WORK TASK
Work through the listing below and give again exactly the lines from the one with "Binder E110, in" to the one with "Binder S29, in", both ends included. All other lines and all pictures stay out.

AVAILABLE DATA
--------------------------------------------------
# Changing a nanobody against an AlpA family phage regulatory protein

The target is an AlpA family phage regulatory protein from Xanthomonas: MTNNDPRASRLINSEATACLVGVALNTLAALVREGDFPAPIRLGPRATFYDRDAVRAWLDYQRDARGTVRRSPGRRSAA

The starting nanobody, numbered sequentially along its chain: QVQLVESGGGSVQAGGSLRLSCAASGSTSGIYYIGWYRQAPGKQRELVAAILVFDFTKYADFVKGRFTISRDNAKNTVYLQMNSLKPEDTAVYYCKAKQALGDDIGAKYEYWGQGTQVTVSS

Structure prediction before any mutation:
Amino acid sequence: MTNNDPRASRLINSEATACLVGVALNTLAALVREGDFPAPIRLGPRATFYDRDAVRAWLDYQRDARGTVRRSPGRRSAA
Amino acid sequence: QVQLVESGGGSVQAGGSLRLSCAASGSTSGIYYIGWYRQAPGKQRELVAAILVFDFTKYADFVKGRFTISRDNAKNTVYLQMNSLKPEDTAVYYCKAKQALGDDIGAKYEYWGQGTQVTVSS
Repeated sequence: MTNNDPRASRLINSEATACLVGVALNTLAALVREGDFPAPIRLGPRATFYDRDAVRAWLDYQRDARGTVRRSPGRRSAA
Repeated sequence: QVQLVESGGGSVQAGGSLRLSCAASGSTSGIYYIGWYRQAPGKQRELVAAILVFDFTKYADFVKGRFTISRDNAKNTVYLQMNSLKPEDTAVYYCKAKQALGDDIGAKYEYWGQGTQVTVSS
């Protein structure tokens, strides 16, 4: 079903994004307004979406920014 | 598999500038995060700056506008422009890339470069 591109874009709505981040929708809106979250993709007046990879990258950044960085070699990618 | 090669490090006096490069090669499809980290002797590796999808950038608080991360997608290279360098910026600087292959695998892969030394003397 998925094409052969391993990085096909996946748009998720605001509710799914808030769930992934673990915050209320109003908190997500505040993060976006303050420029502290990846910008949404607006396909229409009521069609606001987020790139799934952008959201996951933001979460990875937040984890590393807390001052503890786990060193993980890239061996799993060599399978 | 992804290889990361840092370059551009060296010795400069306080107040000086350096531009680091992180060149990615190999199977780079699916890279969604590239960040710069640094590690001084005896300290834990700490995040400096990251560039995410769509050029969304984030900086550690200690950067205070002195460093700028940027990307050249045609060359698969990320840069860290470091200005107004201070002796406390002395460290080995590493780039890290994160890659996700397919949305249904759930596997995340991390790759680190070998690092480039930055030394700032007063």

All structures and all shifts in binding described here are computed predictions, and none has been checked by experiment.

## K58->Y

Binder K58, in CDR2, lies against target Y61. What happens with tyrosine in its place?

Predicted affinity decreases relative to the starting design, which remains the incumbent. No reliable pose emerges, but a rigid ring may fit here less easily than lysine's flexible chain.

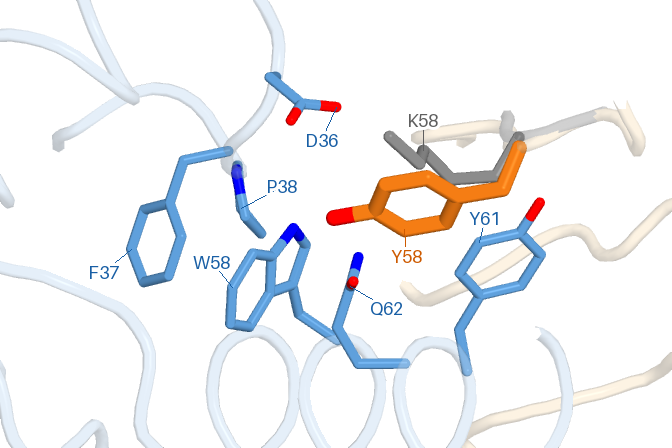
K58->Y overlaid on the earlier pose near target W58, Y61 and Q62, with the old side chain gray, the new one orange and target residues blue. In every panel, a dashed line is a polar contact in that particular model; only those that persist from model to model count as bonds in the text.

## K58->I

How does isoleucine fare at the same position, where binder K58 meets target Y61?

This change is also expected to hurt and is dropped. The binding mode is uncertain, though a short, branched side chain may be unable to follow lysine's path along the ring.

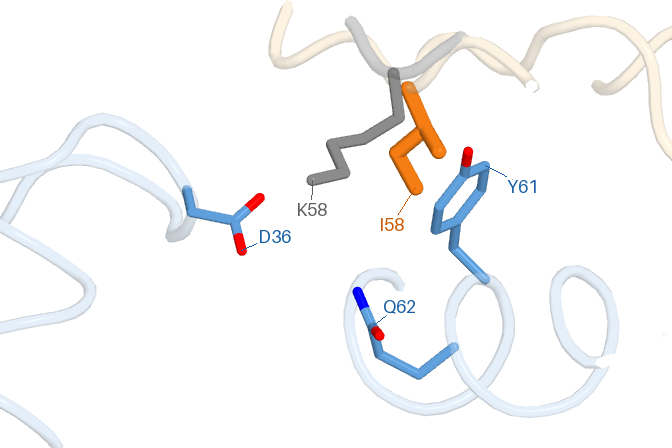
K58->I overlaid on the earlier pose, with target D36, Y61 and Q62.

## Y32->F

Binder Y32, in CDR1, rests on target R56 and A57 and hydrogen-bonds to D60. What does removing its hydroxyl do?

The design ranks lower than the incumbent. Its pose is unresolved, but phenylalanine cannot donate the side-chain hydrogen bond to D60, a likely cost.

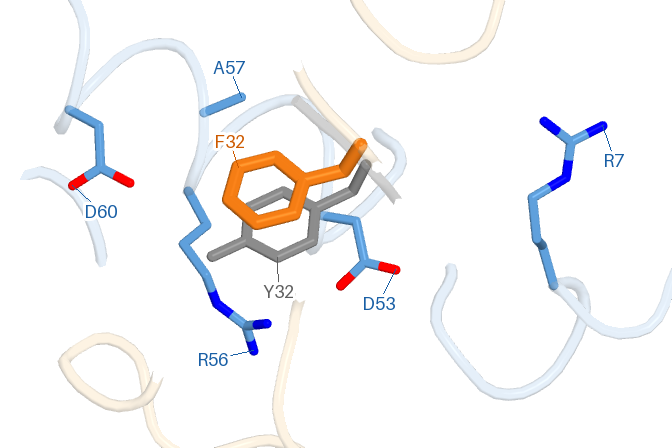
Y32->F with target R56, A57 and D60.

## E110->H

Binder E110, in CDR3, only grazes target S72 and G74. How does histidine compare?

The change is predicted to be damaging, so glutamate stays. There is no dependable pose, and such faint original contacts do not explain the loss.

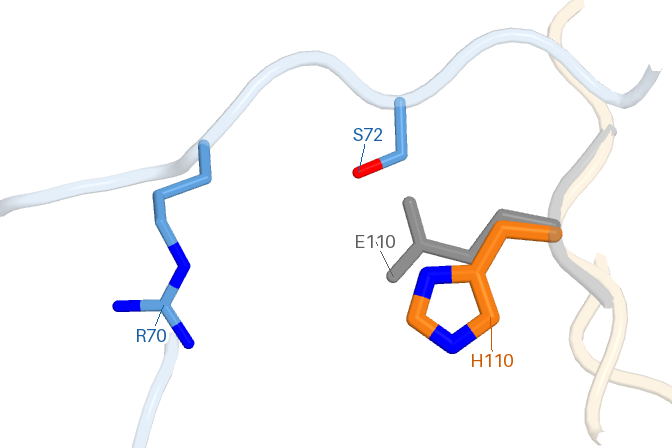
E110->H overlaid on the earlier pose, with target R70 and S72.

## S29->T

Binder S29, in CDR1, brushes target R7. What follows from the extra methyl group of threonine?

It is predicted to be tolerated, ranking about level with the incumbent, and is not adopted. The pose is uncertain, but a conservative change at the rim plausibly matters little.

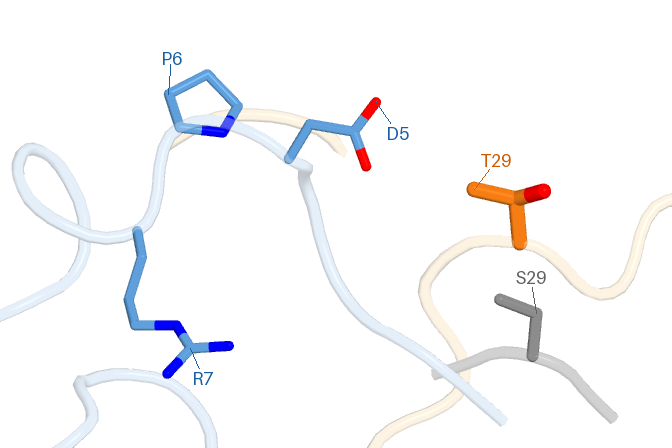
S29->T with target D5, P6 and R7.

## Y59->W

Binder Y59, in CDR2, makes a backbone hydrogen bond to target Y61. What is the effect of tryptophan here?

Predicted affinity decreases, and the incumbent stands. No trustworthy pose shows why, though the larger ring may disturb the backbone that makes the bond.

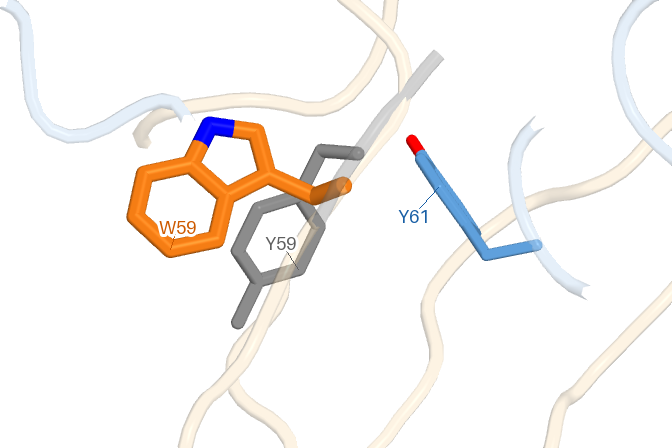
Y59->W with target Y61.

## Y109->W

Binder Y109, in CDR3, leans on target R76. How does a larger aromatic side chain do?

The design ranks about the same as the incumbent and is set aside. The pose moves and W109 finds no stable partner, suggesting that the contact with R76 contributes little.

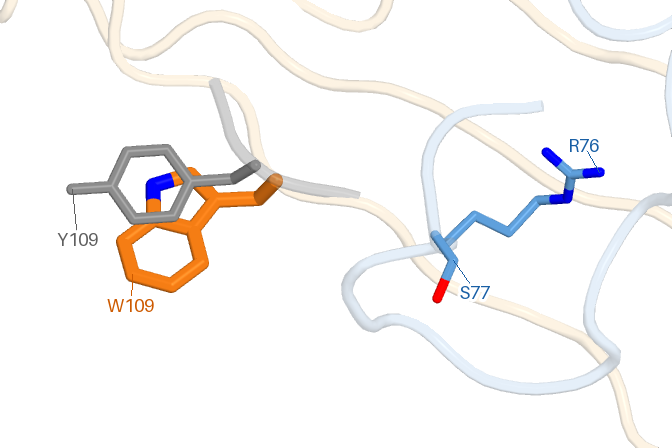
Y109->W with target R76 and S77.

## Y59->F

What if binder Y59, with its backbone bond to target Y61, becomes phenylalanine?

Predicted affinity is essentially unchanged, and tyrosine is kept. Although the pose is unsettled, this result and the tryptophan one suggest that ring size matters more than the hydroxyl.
--------------------------------------------------
SOLUTION
Binder E110, in CDR3, only grazes target S72 and G74. How does histidine compare?

The change is predicted to be damaging, so glutamate stays. There is no dependable pose, and such faint original contacts do not explain the loss.

E110->H overlaid on the earlier pose, with target R70 and S72.

## S29->T

Binder S29, in CDR1, brushes target R7. What follows from the extra methyl group of threonine?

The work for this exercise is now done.